WORK TASK: Every line in the records below with the string "MANTTSAKKATRKIARRTIVNKSRRTQMRGAVRTVEEAIAKGDRDAAVKAMTRCEPELMQAAQRNIIHRNAASRKVSRLTQKIAKLAK" needs to be copied out.

╭─ EXCERPTED RECORDS

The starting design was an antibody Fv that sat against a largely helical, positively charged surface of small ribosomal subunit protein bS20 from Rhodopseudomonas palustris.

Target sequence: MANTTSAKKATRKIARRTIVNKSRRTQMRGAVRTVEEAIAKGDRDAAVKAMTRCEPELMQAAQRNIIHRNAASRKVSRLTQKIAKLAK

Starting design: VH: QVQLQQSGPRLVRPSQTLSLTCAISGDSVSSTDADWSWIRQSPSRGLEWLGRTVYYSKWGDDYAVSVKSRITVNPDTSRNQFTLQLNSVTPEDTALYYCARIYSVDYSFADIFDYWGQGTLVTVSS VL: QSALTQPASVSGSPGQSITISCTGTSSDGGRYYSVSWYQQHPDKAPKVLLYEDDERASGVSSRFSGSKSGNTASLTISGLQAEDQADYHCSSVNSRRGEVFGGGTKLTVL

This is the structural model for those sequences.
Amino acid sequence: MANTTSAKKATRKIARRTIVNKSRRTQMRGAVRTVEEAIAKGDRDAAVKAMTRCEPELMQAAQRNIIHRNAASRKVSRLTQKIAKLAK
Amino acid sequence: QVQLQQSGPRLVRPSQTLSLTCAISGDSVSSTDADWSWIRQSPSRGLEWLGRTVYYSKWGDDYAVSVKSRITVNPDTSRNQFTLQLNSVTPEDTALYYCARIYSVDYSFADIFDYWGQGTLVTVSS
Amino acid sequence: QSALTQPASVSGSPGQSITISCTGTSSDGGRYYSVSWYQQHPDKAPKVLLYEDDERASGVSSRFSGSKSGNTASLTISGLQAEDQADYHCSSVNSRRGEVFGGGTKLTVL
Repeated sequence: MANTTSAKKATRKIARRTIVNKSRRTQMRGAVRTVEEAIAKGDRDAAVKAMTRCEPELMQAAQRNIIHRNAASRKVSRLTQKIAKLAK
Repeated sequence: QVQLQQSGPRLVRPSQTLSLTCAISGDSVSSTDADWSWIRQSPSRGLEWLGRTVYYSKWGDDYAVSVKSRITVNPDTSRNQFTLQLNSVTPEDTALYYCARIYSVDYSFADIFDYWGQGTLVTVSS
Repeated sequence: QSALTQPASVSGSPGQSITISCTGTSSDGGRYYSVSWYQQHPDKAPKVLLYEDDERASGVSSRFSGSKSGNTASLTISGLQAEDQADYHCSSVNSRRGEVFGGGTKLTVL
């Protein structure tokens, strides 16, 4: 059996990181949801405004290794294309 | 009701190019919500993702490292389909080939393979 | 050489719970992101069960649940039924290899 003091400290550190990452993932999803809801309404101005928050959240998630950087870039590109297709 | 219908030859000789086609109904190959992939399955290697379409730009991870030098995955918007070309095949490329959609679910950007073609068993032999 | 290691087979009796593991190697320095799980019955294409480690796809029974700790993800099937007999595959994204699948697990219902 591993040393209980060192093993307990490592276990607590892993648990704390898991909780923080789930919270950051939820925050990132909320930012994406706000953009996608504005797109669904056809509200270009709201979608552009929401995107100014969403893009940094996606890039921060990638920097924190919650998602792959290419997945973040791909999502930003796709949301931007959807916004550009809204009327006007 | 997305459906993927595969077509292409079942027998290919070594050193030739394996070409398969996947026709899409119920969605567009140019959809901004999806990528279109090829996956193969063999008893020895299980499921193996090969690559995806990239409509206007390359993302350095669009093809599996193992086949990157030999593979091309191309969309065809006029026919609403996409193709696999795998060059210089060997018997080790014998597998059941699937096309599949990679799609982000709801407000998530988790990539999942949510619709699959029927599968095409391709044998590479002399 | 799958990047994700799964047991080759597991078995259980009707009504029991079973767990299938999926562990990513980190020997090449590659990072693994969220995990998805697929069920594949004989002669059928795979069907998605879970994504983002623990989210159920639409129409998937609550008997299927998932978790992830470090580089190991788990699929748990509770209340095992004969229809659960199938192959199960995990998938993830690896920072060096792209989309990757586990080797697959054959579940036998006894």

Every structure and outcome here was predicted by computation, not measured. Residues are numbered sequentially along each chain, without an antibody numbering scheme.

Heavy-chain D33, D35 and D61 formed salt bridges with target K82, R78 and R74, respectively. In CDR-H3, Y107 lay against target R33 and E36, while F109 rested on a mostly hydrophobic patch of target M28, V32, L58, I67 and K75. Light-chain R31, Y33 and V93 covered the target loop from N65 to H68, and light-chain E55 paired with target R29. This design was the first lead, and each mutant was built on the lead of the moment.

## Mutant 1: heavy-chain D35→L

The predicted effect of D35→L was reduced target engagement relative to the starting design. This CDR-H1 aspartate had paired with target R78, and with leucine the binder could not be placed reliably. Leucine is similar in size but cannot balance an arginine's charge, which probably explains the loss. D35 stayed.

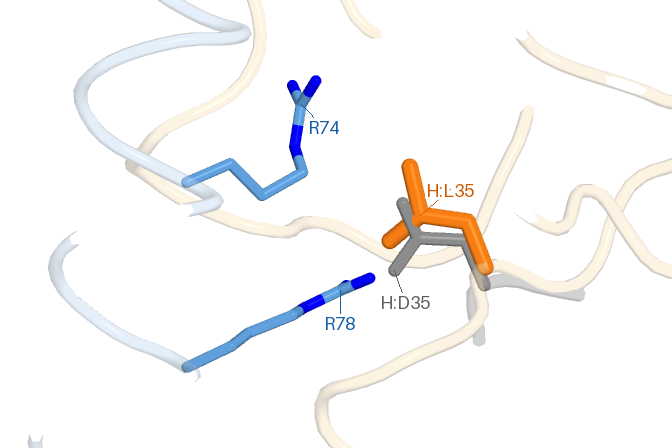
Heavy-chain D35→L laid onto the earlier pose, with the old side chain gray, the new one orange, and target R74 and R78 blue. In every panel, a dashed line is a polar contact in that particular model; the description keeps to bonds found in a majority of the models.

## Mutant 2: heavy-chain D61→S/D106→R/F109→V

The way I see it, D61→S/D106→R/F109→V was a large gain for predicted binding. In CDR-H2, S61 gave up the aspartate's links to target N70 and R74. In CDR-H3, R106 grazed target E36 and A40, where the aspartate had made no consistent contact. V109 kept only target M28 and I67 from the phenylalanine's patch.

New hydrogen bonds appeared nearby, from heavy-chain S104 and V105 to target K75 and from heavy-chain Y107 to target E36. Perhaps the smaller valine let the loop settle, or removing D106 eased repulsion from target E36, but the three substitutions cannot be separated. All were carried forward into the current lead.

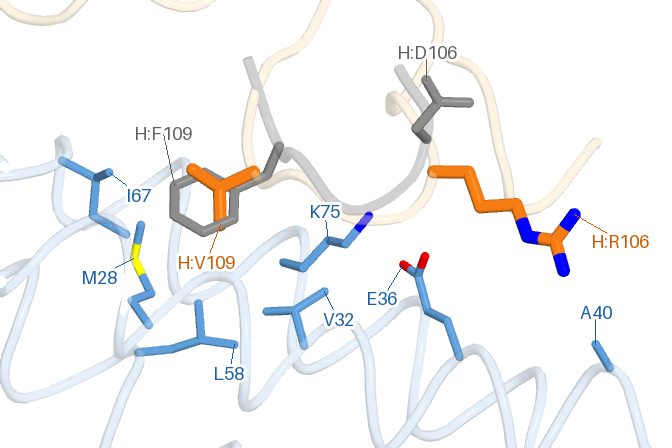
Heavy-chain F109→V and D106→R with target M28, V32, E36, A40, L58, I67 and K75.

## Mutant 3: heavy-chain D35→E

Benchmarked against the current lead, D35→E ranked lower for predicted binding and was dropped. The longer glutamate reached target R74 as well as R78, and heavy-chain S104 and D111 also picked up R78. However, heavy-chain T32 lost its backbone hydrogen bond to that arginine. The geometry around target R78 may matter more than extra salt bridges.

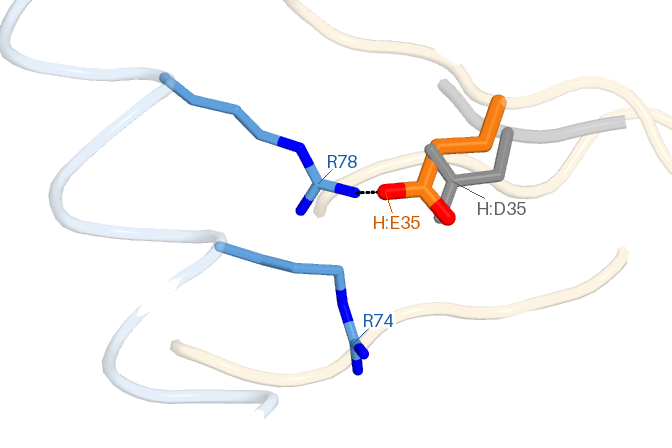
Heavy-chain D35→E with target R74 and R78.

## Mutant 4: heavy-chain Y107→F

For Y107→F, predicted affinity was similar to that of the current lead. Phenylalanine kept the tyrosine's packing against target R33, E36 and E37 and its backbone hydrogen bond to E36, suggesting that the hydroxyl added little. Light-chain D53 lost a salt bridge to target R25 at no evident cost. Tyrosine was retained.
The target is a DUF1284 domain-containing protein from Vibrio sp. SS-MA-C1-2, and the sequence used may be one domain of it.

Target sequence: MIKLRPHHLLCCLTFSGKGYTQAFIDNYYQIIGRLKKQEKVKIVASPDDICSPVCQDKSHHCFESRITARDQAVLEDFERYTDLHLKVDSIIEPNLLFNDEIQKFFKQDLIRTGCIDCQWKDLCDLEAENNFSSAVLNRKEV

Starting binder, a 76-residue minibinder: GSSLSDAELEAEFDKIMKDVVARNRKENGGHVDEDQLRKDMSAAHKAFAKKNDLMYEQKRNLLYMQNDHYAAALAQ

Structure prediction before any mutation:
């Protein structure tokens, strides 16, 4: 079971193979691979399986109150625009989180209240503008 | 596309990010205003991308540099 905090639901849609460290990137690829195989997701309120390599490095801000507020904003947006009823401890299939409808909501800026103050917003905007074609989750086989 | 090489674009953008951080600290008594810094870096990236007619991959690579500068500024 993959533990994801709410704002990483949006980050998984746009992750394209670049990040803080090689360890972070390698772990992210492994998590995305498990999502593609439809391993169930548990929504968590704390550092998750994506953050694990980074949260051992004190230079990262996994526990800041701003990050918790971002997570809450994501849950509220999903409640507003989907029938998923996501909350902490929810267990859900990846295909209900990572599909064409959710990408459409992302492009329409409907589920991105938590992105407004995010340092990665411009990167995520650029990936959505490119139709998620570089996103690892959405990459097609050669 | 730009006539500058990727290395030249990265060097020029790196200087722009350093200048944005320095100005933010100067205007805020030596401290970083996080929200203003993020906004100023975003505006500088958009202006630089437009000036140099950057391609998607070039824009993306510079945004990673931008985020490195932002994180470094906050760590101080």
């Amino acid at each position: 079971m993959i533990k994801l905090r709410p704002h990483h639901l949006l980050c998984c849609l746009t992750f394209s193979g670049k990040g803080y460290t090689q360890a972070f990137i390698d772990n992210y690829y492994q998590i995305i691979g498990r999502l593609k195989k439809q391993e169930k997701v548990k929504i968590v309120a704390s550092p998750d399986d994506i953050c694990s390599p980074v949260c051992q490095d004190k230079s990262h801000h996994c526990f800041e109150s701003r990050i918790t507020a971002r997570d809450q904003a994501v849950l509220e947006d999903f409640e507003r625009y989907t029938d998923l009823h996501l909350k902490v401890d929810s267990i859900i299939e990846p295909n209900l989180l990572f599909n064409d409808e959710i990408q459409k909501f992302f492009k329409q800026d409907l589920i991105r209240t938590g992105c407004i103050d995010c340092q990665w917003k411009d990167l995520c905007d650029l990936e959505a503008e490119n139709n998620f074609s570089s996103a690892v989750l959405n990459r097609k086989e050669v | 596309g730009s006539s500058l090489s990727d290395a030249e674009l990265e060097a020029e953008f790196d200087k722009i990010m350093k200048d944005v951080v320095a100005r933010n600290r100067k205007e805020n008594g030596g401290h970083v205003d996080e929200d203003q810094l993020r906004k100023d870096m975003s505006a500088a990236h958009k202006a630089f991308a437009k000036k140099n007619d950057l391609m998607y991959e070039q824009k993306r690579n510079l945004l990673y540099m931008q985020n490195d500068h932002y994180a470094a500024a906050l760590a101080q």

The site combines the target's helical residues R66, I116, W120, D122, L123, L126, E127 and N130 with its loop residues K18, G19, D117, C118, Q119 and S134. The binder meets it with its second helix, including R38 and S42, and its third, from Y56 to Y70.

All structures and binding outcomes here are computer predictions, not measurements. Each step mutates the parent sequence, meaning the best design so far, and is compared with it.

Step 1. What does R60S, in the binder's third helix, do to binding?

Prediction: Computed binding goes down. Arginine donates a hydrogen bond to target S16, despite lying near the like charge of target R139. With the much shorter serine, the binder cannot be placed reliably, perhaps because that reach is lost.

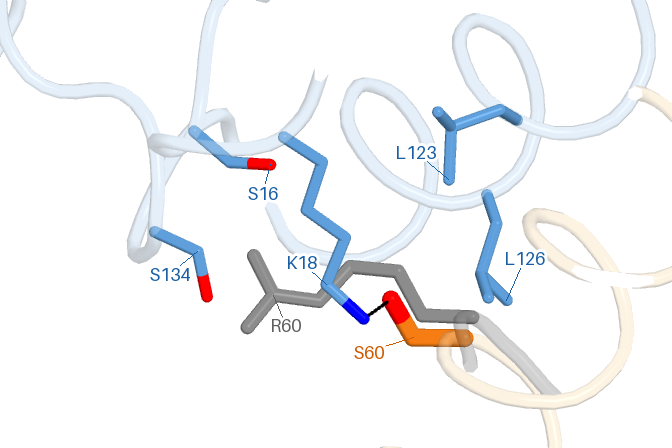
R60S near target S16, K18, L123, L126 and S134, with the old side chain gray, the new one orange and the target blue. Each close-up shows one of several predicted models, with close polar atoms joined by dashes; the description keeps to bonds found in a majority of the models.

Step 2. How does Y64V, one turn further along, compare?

╰─

TASK OUTPUT:
Target sequence: MANTTSAKKATRKIARRTIVNKSRRTQMRGAVRTVEEAIAKGDRDAAVKAMTRCEPELMQAAQRNIIHRNAASRKVSRLTQKIAKLAK
Amino acid sequence: MANTTSAKKATRKIARRTIVNKSRRTQMRGAVRTVEEAIAKGDRDAAVKAMTRCEPELMQAAQRNIIHRNAASRKVSRLTQKIAKLAK
Repeated sequence: MANTTSAKKATRKIARRTIVNKSRRTQMRGAVRTVEEAIAKGDRDAAVKAMTRCEPELMQAAQRNIIHRNAASRKVSRLTQKIAKLAK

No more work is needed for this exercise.